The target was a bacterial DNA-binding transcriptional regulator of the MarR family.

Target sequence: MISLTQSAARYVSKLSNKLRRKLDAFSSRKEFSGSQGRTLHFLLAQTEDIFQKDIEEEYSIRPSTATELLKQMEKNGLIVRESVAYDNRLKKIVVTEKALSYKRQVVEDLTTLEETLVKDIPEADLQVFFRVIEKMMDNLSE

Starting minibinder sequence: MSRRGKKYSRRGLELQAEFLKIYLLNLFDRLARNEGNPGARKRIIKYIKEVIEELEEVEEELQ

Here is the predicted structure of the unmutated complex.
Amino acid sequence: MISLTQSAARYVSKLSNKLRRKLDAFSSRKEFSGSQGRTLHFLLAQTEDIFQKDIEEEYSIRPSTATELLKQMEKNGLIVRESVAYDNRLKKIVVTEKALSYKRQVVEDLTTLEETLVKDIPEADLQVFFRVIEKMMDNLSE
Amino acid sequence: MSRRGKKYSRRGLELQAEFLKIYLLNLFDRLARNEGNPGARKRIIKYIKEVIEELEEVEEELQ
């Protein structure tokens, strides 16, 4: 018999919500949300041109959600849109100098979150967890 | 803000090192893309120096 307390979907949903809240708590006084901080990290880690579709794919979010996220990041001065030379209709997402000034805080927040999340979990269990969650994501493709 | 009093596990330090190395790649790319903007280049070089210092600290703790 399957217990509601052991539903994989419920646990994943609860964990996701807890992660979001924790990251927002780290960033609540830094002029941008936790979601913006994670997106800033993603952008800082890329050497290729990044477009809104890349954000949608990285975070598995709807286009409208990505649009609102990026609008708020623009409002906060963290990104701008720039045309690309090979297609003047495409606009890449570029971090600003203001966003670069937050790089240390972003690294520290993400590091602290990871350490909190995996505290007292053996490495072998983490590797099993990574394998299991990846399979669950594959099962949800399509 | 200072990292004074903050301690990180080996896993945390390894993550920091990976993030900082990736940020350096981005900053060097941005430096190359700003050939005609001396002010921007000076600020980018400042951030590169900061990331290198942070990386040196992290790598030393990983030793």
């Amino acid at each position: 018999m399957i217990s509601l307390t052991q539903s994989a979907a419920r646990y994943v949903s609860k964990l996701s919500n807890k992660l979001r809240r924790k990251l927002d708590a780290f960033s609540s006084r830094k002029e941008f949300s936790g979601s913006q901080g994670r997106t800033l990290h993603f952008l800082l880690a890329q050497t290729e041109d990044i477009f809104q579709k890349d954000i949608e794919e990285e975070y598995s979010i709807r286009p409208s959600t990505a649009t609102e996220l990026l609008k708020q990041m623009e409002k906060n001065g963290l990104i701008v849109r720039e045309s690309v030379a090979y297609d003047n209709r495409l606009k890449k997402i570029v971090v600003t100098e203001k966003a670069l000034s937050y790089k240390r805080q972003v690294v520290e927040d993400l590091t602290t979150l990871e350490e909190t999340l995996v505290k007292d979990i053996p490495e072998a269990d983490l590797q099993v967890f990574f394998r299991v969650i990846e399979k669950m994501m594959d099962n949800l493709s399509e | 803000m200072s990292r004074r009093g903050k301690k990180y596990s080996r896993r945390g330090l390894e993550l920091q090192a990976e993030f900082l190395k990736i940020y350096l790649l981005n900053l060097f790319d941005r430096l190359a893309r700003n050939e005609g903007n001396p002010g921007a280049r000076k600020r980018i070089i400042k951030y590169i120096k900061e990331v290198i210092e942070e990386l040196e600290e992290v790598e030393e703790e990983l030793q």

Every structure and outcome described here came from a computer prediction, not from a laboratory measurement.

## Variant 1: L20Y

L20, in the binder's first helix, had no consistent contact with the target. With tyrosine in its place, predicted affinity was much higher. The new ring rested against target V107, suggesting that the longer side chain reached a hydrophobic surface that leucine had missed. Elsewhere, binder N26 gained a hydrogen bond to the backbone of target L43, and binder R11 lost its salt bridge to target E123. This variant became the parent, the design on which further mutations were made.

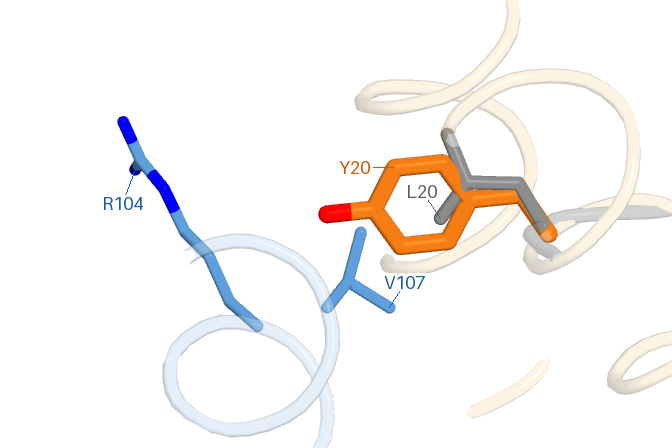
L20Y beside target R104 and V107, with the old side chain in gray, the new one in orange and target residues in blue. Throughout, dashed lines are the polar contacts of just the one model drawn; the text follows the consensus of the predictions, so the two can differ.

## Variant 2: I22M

________________________

## EXERCISE OBJECTIVE
Exactly as they appear, output the line holding "L20Y beside target" and all lines after it through the end of the listing above, and only those.

## COMPLETED EXERCISE
L20Y beside target R104 and V107, with the old side chain in gray, the new one in orange and target residues in blue. Throughout, dashed lines are the polar contacts of just the one model drawn; the text follows the consensus of the predictions, so the two can differ.

## Variant 2: I22M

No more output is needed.